■ EXERCISE INSTRUCTIONS
Could you copy, word for word, only the lines from the one containing "Binder Phe41 covers" through the last line of the records below, both included?

Source data
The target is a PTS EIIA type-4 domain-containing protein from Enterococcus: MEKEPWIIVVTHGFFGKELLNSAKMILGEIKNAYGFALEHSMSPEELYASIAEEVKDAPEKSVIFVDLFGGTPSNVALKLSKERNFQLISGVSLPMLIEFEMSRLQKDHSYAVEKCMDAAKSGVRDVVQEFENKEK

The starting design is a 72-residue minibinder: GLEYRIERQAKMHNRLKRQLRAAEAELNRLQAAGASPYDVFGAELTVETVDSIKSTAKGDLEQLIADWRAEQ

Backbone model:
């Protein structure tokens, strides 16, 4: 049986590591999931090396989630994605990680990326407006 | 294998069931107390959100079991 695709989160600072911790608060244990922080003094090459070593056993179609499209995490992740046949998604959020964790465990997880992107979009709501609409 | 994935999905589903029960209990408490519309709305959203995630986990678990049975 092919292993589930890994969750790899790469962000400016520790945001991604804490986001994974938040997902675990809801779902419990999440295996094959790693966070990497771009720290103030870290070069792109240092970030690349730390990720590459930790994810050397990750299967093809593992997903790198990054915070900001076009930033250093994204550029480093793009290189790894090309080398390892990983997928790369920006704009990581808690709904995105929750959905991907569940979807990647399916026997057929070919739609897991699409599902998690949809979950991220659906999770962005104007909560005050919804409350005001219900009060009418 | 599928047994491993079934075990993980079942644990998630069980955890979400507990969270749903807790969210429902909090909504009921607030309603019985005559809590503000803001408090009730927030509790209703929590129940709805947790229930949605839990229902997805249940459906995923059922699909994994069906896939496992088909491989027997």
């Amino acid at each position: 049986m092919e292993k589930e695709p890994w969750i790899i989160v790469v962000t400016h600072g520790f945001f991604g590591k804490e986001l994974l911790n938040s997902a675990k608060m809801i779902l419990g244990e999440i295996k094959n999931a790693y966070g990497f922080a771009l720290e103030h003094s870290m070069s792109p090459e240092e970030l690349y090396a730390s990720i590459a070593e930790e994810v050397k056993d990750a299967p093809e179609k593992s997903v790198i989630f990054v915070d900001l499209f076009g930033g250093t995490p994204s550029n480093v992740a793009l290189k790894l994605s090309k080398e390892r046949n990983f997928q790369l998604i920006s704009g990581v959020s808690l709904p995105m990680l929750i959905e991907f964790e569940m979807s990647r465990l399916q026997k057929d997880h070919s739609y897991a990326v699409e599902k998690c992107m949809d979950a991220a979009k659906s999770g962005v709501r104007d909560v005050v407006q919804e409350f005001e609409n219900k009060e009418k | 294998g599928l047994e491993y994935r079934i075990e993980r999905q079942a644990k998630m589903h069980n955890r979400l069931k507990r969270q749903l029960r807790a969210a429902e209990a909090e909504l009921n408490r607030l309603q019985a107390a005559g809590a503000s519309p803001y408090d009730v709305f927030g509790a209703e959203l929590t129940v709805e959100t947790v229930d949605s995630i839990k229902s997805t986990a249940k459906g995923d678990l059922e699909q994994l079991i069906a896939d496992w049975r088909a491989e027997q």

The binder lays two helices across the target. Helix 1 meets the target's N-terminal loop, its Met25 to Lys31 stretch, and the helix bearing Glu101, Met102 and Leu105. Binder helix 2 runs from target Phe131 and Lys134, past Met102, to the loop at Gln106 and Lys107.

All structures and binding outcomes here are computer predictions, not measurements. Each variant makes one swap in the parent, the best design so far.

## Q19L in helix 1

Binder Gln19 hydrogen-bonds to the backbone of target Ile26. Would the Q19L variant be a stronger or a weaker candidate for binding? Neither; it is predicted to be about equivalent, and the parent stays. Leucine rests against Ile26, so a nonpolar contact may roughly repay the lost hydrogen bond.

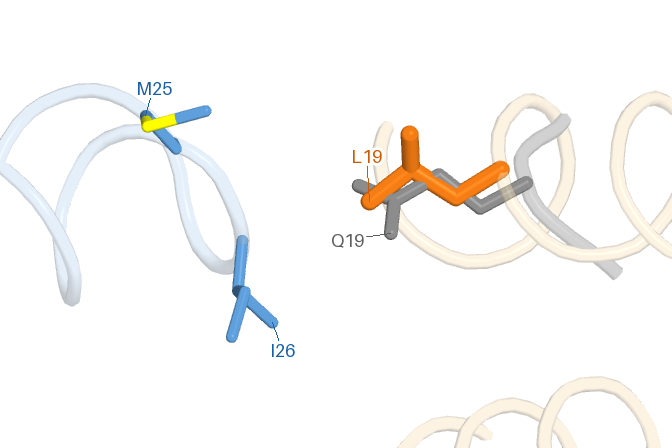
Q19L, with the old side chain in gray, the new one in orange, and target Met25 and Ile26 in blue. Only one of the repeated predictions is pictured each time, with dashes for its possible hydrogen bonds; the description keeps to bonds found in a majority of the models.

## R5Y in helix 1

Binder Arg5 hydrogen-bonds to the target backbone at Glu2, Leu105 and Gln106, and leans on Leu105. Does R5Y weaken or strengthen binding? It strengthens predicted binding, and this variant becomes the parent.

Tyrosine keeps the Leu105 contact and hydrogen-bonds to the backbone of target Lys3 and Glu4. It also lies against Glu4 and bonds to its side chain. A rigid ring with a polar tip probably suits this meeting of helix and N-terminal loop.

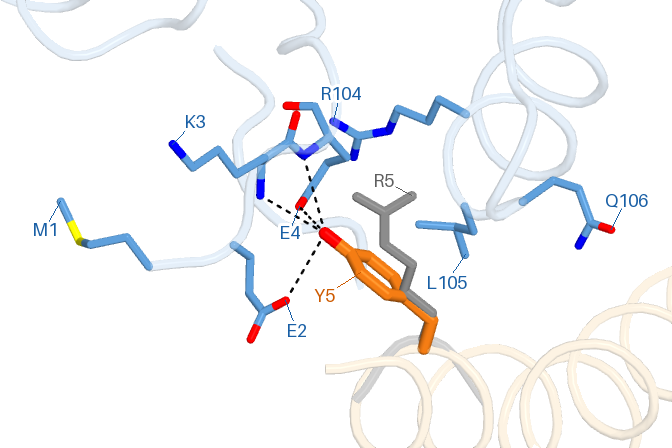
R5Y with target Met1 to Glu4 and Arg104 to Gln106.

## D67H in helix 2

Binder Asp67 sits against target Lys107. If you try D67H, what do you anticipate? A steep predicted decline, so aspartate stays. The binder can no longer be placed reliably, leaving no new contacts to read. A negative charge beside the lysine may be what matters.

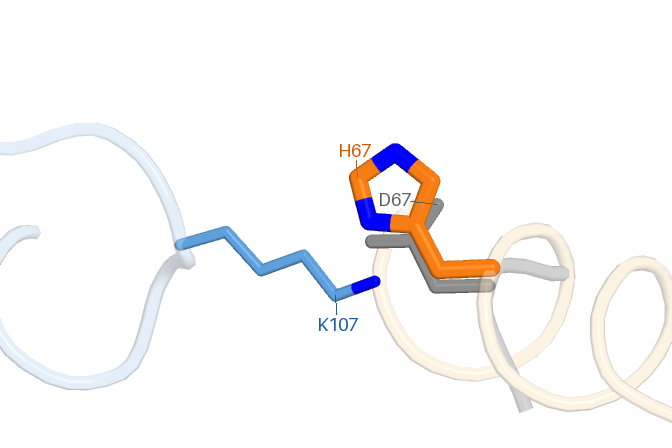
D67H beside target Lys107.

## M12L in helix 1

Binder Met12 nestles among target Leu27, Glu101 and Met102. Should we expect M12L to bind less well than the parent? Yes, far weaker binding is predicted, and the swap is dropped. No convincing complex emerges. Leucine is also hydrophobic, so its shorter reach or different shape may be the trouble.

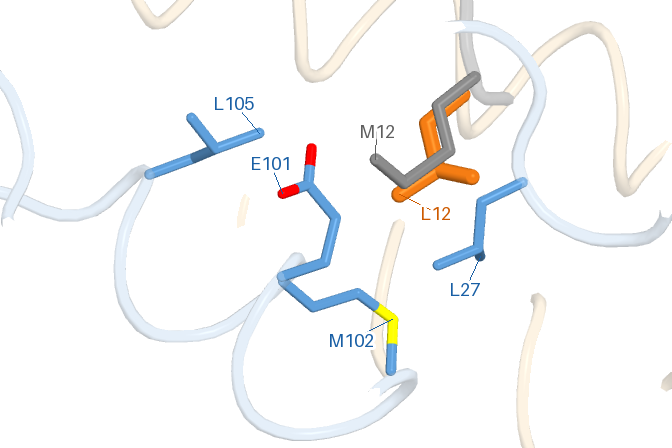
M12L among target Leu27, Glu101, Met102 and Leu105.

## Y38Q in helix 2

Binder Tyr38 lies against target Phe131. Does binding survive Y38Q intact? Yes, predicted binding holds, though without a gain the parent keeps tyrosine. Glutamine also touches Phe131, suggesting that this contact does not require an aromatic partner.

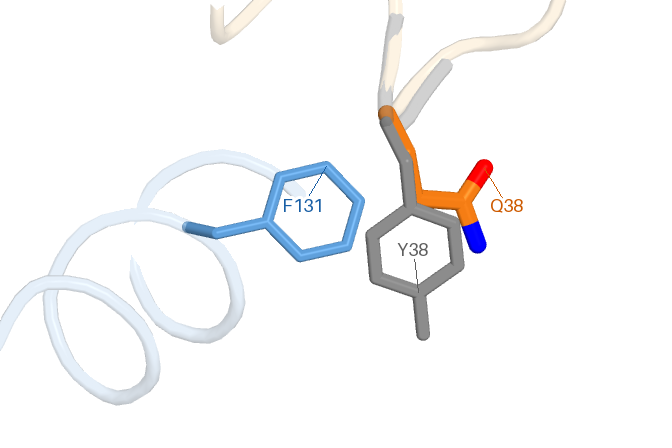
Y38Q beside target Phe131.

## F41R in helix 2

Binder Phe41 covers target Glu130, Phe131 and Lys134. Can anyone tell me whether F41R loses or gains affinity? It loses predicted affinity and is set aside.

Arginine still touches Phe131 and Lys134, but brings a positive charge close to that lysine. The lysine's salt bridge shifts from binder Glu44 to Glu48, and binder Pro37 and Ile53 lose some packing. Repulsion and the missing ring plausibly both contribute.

■ WRITTEN REPLY
Binder Phe41 covers target Glu130, Phe131 and Lys134. Can anyone tell me whether F41R loses or gains affinity? It loses predicted affinity and is set aside.

Arginine still touches Phe131 and Lys134, but brings a positive charge close to that lysine. The lysine's salt bridge shifts from binder Glu44 to Glu48, and binder Pro37 and Ile53 lose some packing. Repulsion and the missing ring plausibly both contribute.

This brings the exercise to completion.